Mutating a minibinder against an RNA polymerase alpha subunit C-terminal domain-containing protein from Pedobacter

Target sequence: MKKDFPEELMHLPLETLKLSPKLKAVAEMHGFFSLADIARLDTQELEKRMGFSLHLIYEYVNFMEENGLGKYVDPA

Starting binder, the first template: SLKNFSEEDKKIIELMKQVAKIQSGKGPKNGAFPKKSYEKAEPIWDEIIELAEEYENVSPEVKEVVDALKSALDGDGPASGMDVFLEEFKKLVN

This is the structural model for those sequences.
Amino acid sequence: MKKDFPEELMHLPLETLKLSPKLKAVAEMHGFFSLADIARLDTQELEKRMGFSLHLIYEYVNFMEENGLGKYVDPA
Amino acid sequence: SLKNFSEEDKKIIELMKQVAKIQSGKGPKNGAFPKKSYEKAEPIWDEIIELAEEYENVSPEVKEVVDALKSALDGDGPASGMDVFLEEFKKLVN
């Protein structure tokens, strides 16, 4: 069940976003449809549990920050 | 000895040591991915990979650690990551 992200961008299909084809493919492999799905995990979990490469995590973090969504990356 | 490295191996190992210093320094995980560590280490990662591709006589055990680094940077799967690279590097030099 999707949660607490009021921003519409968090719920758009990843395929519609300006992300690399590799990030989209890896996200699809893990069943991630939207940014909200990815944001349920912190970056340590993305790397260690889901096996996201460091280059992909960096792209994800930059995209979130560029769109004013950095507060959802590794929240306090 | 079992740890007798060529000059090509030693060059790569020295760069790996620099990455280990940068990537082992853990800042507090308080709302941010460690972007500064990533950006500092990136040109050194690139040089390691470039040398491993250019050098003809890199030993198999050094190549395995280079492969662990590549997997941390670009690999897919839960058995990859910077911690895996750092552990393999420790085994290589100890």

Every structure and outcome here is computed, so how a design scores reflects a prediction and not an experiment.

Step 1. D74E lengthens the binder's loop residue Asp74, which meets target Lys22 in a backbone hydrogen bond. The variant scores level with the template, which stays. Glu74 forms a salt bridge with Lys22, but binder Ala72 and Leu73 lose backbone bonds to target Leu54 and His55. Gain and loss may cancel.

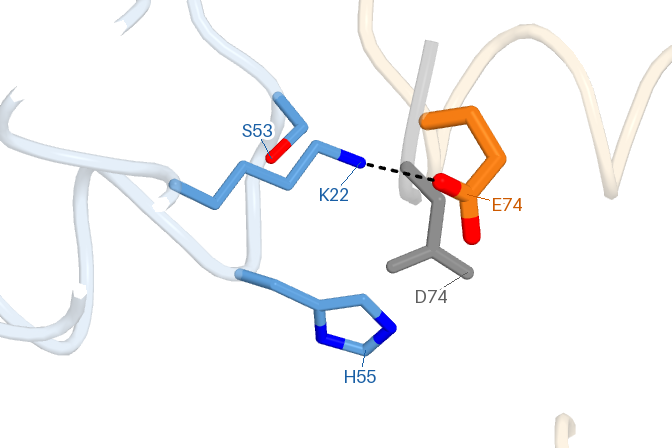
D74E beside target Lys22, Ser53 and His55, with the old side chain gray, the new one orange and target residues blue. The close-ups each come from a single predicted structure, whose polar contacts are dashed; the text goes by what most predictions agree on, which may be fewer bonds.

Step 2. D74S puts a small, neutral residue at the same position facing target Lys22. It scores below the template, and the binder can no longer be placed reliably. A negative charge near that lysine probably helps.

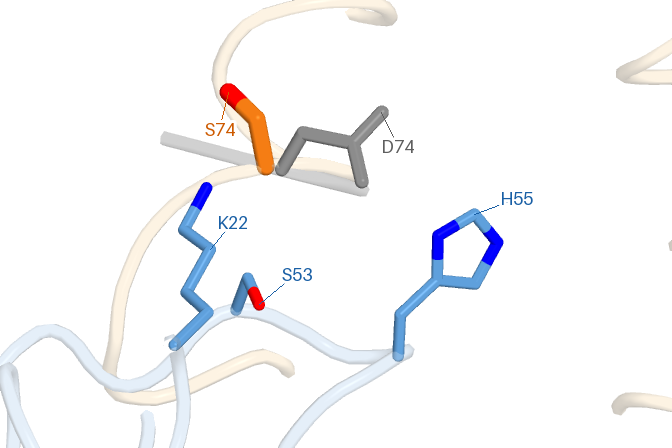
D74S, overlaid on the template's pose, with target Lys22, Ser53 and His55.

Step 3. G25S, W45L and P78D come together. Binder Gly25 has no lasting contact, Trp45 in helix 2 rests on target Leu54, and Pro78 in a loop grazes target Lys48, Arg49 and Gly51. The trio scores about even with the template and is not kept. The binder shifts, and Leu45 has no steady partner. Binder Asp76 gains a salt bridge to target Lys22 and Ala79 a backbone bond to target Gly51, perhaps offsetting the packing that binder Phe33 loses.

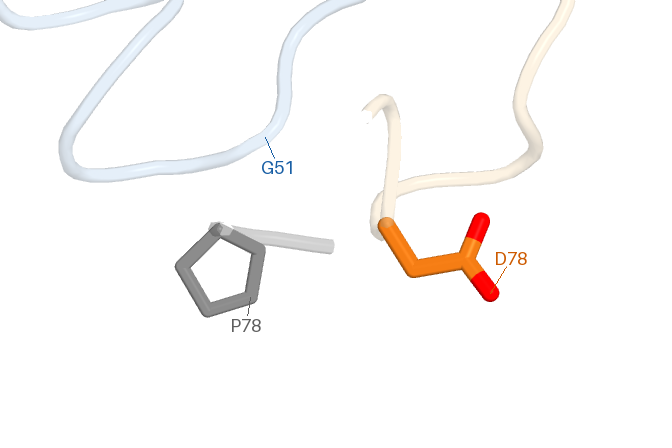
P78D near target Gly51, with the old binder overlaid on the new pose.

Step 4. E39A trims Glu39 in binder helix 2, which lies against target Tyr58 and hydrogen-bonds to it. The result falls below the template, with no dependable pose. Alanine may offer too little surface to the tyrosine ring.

——————————

▶ _Task to complete_: Lines from the top of the data above through the line containing "Step 1. D74E" must be repeated exactly. All other lines stay out.

▶ _Task solution_:
Mutating a minibinder against an RNA polymerase alpha subunit C-terminal domain-containing protein from Pedobacter

Target sequence: MKKDFPEELMHLPLETLKLSPKLKAVAEMHGFFSLADIARLDTQELEKRMGFSLHLIYEYVNFMEENGLGKYVDPA

Starting binder, the first template: SLKNFSEEDKKIIELMKQVAKIQSGKGPKNGAFPKKSYEKAEPIWDEIIELAEEYENVSPEVKEVVDALKSALDGDGPASGMDVFLEEFKKLVN

This is the structural model for those sequences.
Amino acid sequence: MKKDFPEELMHLPLETLKLSPKLKAVAEMHGFFSLADIARLDTQELEKRMGFSLHLIYEYVNFMEENGLGKYVDPA
Amino acid sequence: SLKNFSEEDKKIIELMKQVAKIQSGKGPKNGAFPKKSYEKAEPIWDEIIELAEEYENVSPEVKEVVDALKSALDGDGPASGMDVFLEEFKKLVN
């Protein structure tokens, strides 16, 4: 069940976003449809549990920050 | 000895040591991915990979650690990551 992200961008299909084809493919492999799905995990979990490469995590973090969504990356 | 490295191996190992210093320094995980560590280490990662591709006589055990680094940077799967690279590097030099 999707949660607490009021921003519409968090719920758009990843395929519609300006992300690399590799990030989209890896996200699809893990069943991630939207940014909200990815944001349920912190970056340590993305790397260690889901096996996201460091280059992909960096792209994800930059995209979130560029769109004013950095507060959802590794929240306090 | 079992740890007798060529000059090509030693060059790569020295760069790996620099990455280990940068990537082992853990800042507090308080709302941010460690972007500064990533950006500092990136040109050194690139040089390691470039040398491993250019050098003809890199030993198999050094190549395995280079492969662990590549997997941390670009690999897919839960058995990859910077911690895996750092552990393999420790085994290589100890």

Every structure and outcome here is computed, so how a design scores reflects a prediction and not an experiment.

Step 1. D74E lengthens the binder's loop residue Asp74, which meets target Lys22 in a backbone hydrogen bond. The variant scores level with the template, which stays. Glu74 forms a salt bridge with Lys22, but binder Ala72 and Leu73 lose backbone bonds to target Leu54 and His55. Gain and loss may cancel.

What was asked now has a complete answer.